View of the known Universe

As astronomers have the ability to see further and further back in time, will it ever be possible to see any light from the Big Bang?

It was detected in 1964 (or at least, that’s closest thing it’s possible to see). It’s not visible light, but in the form of microwaves. IIRC, and if I’m understanding correctly, the early universe was opaque to light, as photons would interact with the very hot medium. As the universe cooled, it became possible for atoms to form. The CMB is the light emitted by these first atoms, about 379,000 years after the big bang itself.

Yup, we’ve been doing it since the 1960s. Or rather, we’ve been detecting it for several decades longer than that, but it wasn’t until the 1960s that we realized what it was. Light from that era is highly redshifted, so by now it’s all shifted down into the microwave range, and forms what’s called the cosmic microwave background.

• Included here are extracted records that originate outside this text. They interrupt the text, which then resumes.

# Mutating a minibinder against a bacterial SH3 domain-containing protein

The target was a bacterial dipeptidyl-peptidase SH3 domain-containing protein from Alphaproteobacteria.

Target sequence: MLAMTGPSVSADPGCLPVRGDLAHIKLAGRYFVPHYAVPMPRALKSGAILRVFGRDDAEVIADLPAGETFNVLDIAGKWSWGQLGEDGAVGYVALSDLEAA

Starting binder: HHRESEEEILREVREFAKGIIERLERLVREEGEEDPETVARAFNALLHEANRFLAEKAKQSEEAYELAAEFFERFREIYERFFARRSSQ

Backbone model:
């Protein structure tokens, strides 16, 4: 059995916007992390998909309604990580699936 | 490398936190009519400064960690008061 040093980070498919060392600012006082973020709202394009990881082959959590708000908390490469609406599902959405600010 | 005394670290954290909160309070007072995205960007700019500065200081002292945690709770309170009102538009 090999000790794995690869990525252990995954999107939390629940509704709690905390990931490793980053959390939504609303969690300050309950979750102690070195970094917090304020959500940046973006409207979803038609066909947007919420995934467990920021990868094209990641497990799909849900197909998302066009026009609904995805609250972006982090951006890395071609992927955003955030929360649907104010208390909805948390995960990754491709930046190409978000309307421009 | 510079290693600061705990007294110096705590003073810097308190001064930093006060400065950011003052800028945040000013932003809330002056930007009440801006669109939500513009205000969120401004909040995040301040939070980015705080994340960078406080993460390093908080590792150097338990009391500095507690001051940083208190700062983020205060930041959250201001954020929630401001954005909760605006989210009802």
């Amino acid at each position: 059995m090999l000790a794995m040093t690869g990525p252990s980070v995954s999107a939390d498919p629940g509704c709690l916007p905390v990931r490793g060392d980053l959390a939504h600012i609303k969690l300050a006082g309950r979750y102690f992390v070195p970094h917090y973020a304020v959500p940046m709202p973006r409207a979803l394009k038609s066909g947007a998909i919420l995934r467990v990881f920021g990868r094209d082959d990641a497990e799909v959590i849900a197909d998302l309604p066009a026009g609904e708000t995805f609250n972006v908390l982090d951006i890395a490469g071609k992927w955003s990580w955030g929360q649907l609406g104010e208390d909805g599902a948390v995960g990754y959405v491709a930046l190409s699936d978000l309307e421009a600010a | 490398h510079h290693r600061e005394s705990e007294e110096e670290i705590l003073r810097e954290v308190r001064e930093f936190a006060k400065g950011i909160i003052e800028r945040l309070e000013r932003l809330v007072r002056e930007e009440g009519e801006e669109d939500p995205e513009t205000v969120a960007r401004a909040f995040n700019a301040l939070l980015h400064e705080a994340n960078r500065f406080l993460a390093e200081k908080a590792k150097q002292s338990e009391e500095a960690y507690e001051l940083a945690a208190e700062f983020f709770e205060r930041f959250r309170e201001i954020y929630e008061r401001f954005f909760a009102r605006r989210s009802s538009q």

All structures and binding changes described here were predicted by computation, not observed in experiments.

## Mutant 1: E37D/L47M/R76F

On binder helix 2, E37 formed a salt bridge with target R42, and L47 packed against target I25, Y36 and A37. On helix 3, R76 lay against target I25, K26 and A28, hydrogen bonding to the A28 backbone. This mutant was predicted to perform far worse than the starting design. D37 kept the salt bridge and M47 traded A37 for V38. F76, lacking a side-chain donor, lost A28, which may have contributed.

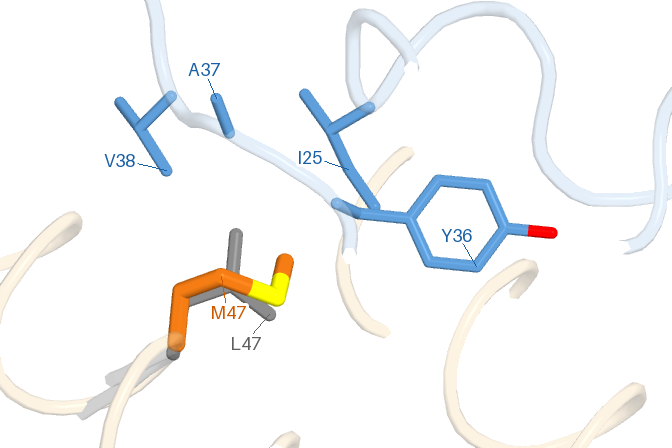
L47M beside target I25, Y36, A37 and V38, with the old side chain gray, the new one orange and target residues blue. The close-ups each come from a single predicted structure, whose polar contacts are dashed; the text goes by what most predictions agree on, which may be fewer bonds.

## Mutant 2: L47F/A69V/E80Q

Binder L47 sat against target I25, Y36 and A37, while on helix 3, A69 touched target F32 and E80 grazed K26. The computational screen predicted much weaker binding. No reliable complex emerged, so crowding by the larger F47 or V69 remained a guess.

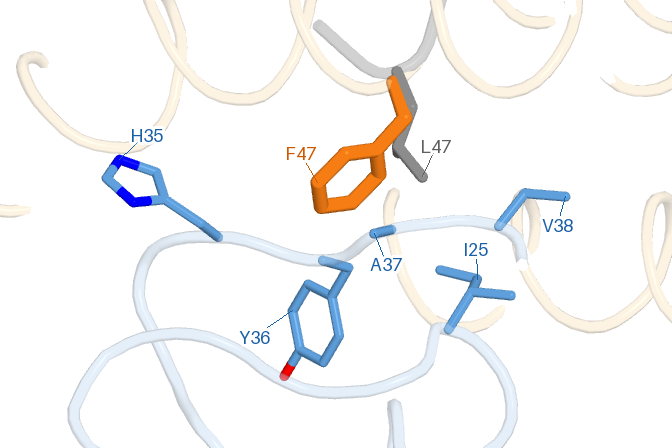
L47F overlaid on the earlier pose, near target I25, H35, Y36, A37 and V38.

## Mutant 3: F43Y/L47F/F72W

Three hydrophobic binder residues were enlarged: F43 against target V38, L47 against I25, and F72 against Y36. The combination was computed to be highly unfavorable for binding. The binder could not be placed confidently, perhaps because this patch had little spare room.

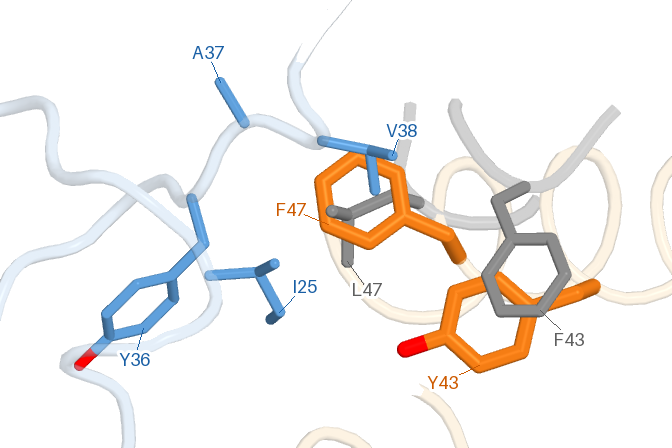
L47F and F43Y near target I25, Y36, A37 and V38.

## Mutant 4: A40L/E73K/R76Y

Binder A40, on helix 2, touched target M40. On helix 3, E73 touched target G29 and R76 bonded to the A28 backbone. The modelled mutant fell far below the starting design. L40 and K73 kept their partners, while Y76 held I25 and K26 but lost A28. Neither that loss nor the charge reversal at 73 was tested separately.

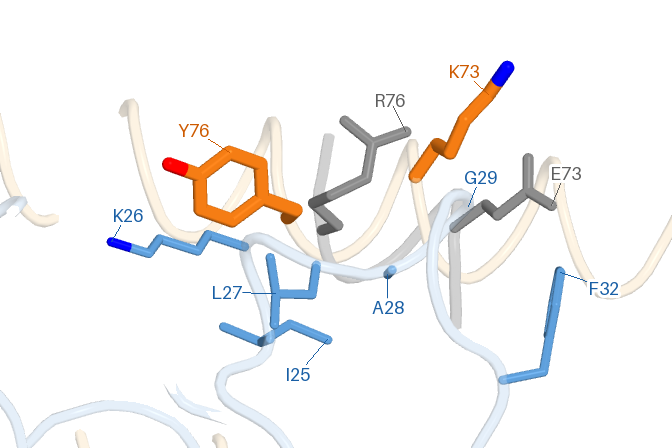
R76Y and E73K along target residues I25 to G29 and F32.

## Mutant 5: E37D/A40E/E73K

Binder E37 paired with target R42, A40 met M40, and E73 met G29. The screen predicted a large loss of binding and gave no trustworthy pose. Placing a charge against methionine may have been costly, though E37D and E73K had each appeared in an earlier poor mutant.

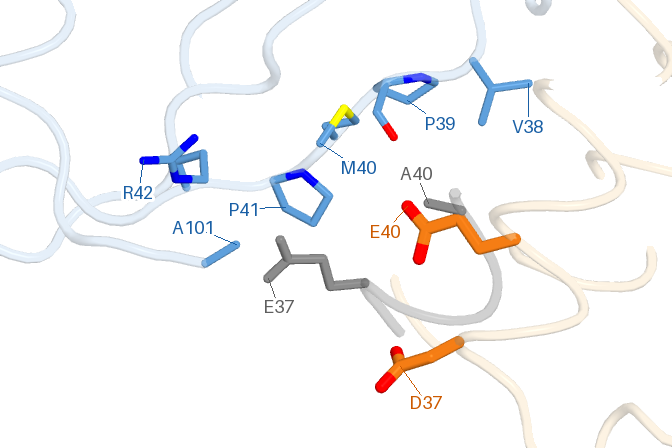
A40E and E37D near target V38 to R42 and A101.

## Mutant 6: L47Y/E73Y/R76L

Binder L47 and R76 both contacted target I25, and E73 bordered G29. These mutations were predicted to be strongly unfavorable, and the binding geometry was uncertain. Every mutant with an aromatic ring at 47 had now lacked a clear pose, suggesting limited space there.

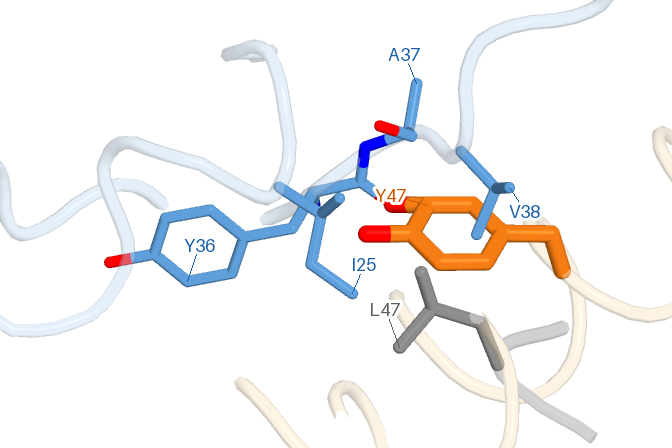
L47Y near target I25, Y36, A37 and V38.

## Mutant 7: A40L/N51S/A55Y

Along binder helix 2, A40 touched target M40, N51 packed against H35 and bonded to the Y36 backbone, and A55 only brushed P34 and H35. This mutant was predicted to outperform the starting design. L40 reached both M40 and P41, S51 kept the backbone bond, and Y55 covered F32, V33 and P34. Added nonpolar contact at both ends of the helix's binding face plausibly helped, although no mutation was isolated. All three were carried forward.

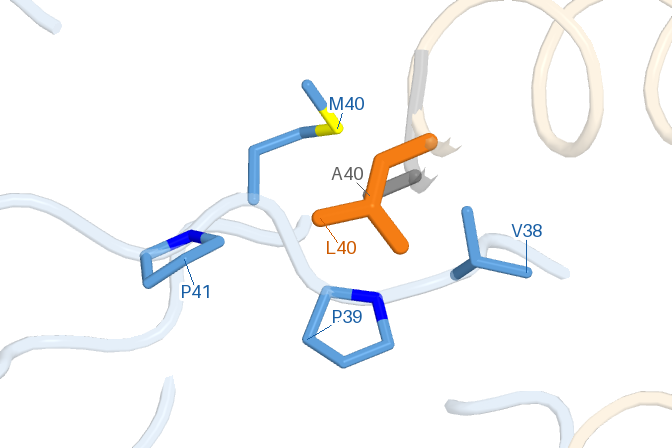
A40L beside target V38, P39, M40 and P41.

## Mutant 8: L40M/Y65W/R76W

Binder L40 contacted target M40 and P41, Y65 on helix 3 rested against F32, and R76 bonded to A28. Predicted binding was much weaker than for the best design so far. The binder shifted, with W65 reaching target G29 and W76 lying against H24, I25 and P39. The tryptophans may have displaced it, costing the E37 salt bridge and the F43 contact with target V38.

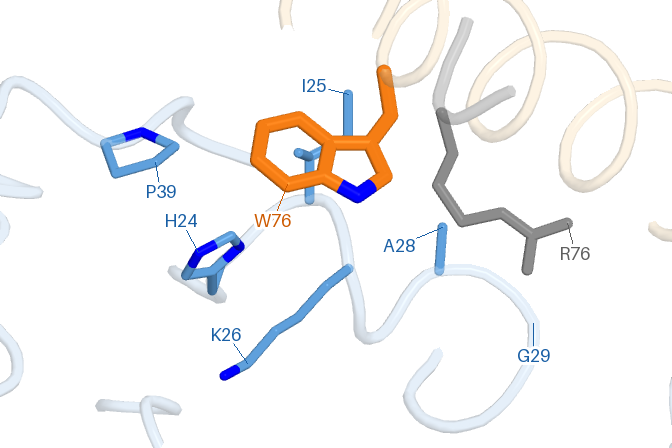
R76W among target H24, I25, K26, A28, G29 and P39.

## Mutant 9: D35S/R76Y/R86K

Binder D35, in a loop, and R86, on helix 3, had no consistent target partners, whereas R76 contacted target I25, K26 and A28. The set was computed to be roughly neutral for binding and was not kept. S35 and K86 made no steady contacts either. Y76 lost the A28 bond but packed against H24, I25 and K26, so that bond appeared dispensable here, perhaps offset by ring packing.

That’s light that dates from a few hundred thousand years after the Beginning (though still coming from the general fireball conditions of the Big Bang). There’s no chance that we’ll ever be able to see light from before that time, since before that time, the Universe was opaque. We could, however (in principle, at least) detect gravitational waves from much earlier, possibly to as early as 10[sup]-32[/sup] seconds or so. This presents significant technological challenges: We’ve yet to detect any gravitational waves (though the Advanced LIGO instrument should do so in the next couple of years), and it would take an instrument a few generations more advanced than Advanced LIGO to detect the sort of gravitational waves we expect to have been produced that long ago. But it’s possible in principle.